_Task brief_. Begin at the first line below and copy each line exactly, ending with the line where "In silico complex, binder" appears.

Stored records
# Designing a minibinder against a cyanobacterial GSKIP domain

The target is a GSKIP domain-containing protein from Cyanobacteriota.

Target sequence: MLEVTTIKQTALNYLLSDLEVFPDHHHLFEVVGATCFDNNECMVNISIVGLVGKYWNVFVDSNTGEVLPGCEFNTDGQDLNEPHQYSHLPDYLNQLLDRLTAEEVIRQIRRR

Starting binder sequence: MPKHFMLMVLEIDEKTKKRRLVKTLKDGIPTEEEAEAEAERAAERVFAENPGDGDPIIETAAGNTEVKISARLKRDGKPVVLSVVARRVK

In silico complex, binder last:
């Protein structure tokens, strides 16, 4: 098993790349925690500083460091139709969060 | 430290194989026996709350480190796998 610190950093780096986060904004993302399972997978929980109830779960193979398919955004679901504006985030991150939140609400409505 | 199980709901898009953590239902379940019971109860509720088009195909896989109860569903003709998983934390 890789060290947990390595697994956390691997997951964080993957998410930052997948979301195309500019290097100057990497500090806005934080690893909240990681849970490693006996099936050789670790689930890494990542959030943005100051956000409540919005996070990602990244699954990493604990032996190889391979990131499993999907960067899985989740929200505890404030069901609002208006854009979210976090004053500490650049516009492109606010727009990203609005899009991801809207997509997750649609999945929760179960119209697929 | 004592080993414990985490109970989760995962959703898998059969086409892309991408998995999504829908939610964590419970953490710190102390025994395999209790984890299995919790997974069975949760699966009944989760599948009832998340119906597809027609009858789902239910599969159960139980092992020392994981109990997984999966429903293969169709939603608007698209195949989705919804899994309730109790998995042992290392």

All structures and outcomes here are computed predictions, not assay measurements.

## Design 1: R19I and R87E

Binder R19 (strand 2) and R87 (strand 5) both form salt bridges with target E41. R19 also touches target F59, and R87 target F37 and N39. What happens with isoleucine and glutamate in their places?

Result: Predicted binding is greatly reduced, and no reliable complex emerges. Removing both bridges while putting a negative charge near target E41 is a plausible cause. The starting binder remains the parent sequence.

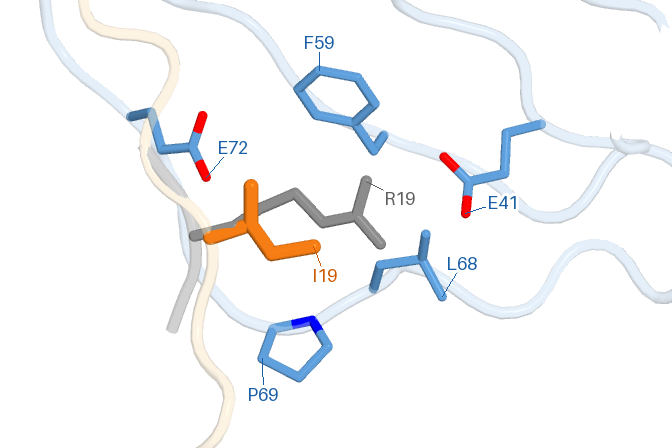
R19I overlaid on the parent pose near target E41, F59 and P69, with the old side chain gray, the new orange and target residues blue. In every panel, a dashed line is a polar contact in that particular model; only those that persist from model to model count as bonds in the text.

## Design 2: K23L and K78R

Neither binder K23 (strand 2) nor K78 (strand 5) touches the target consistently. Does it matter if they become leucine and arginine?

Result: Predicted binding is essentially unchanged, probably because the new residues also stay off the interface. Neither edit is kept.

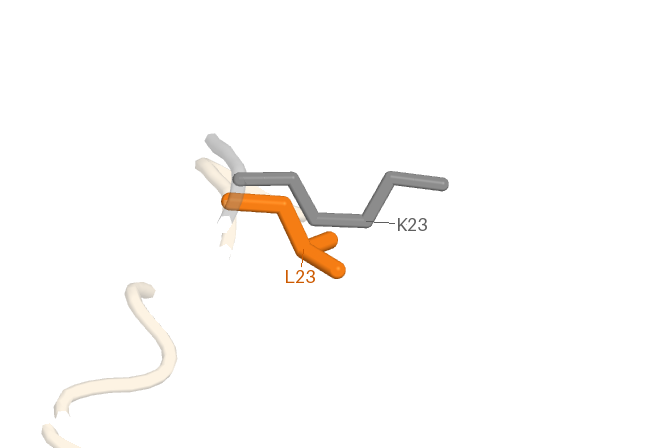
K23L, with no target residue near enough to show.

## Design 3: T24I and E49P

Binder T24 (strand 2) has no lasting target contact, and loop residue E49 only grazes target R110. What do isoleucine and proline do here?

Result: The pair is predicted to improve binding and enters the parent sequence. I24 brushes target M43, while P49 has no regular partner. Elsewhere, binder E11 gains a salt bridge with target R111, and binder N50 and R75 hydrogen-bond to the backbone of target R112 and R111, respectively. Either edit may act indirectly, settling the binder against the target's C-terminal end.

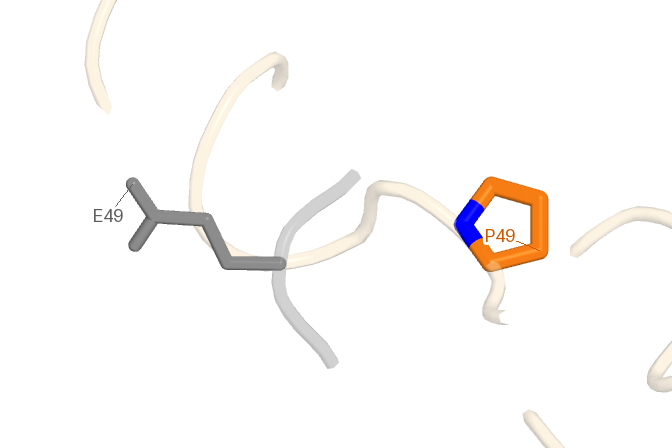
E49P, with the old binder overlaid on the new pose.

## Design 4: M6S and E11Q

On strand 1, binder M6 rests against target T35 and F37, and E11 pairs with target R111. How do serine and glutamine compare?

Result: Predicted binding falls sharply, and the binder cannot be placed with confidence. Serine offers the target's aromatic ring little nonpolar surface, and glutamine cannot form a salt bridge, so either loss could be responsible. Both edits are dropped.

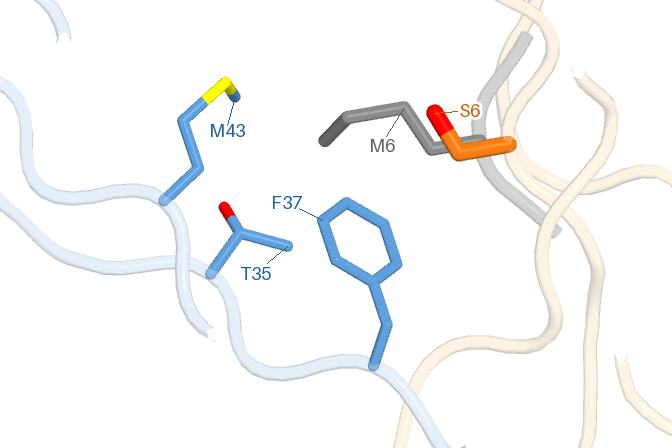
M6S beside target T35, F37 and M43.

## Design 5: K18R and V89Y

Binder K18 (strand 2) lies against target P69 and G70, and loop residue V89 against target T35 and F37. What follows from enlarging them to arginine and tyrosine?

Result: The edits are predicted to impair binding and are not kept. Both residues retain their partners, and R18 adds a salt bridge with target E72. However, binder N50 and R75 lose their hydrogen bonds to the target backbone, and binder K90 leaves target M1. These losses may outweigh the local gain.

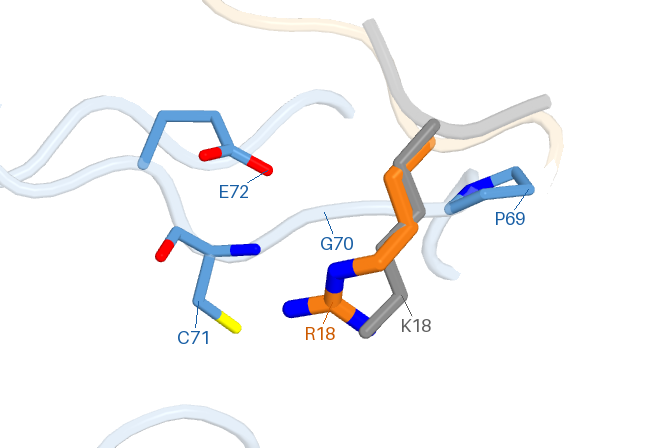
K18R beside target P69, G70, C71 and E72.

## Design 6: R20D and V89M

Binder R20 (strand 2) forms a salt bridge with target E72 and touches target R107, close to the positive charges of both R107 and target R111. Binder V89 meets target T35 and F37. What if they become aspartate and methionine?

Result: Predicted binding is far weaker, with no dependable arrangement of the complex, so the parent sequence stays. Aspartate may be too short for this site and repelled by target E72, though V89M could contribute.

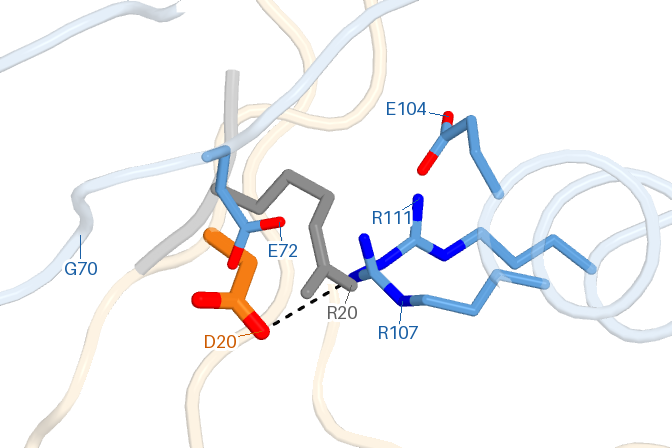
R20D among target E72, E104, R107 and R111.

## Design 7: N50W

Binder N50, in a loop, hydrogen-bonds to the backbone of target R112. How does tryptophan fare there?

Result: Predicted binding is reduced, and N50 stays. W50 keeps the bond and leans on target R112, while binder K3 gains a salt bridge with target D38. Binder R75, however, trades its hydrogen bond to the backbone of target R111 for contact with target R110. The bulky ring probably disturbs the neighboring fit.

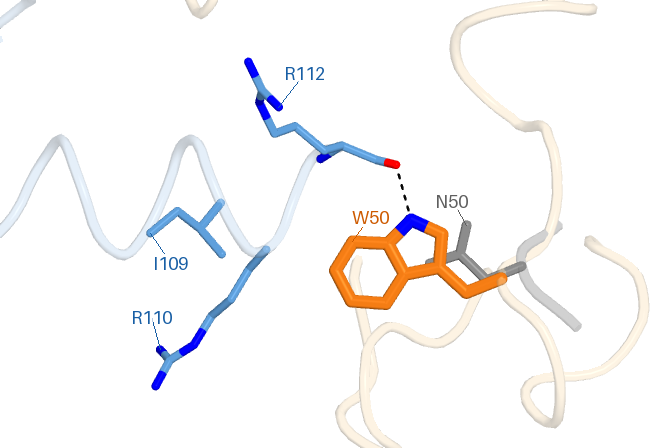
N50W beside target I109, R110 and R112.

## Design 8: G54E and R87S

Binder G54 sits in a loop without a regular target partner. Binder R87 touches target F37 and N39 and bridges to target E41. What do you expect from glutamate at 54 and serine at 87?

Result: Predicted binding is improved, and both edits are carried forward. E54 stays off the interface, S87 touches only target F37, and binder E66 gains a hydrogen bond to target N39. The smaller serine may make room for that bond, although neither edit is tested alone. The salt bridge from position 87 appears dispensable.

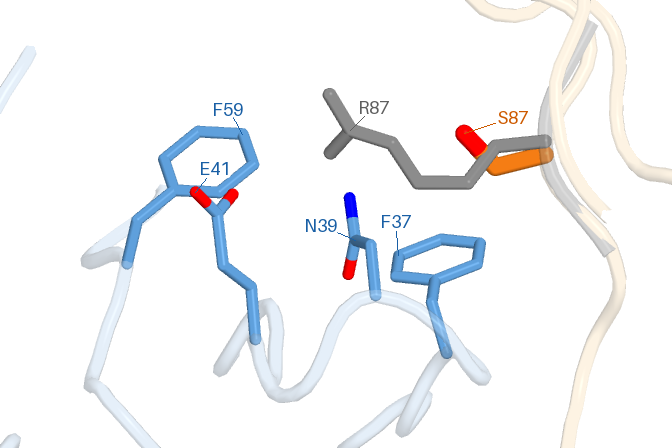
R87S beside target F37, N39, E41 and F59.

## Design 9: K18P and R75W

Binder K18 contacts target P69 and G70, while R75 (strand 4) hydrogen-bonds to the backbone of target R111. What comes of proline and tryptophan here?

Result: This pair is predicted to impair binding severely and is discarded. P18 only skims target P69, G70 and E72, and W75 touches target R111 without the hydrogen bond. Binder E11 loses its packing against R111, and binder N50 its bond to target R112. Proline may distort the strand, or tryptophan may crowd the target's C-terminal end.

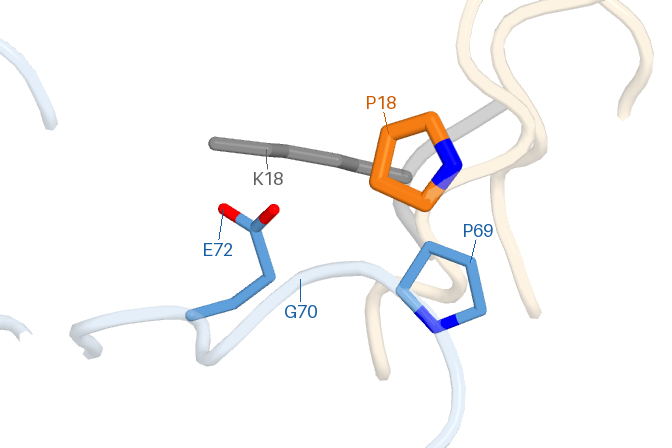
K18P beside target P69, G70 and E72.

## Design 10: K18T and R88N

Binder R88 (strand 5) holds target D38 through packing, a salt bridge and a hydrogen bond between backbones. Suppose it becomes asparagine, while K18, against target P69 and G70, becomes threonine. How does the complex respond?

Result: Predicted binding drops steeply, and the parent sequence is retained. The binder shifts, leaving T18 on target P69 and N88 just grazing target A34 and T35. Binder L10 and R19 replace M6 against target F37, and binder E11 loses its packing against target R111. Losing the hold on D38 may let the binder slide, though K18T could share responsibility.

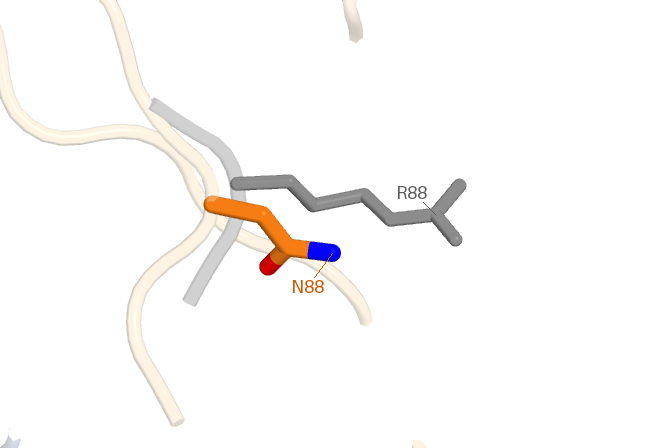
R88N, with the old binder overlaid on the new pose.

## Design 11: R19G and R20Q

_Answer box_.
# Designing a minibinder against a cyanobacterial GSKIP domain

The target is a GSKIP domain-containing protein from Cyanobacteriota.

Target sequence: MLEVTTIKQTALNYLLSDLEVFPDHHHLFEVVGATCFDNNECMVNISIVGLVGKYWNVFVDSNTGEVLPGCEFNTDGQDLNEPHQYSHLPDYLNQLLDRLTAEEVIRQIRRR

Starting binder sequence: MPKHFMLMVLEIDEKTKKRRLVKTLKDGIPTEEEAEAEAERAAERVFAENPGDGDPIIETAAGNTEVKISARLKRDGKPVVLSVVARRVK

In silico complex, binder last:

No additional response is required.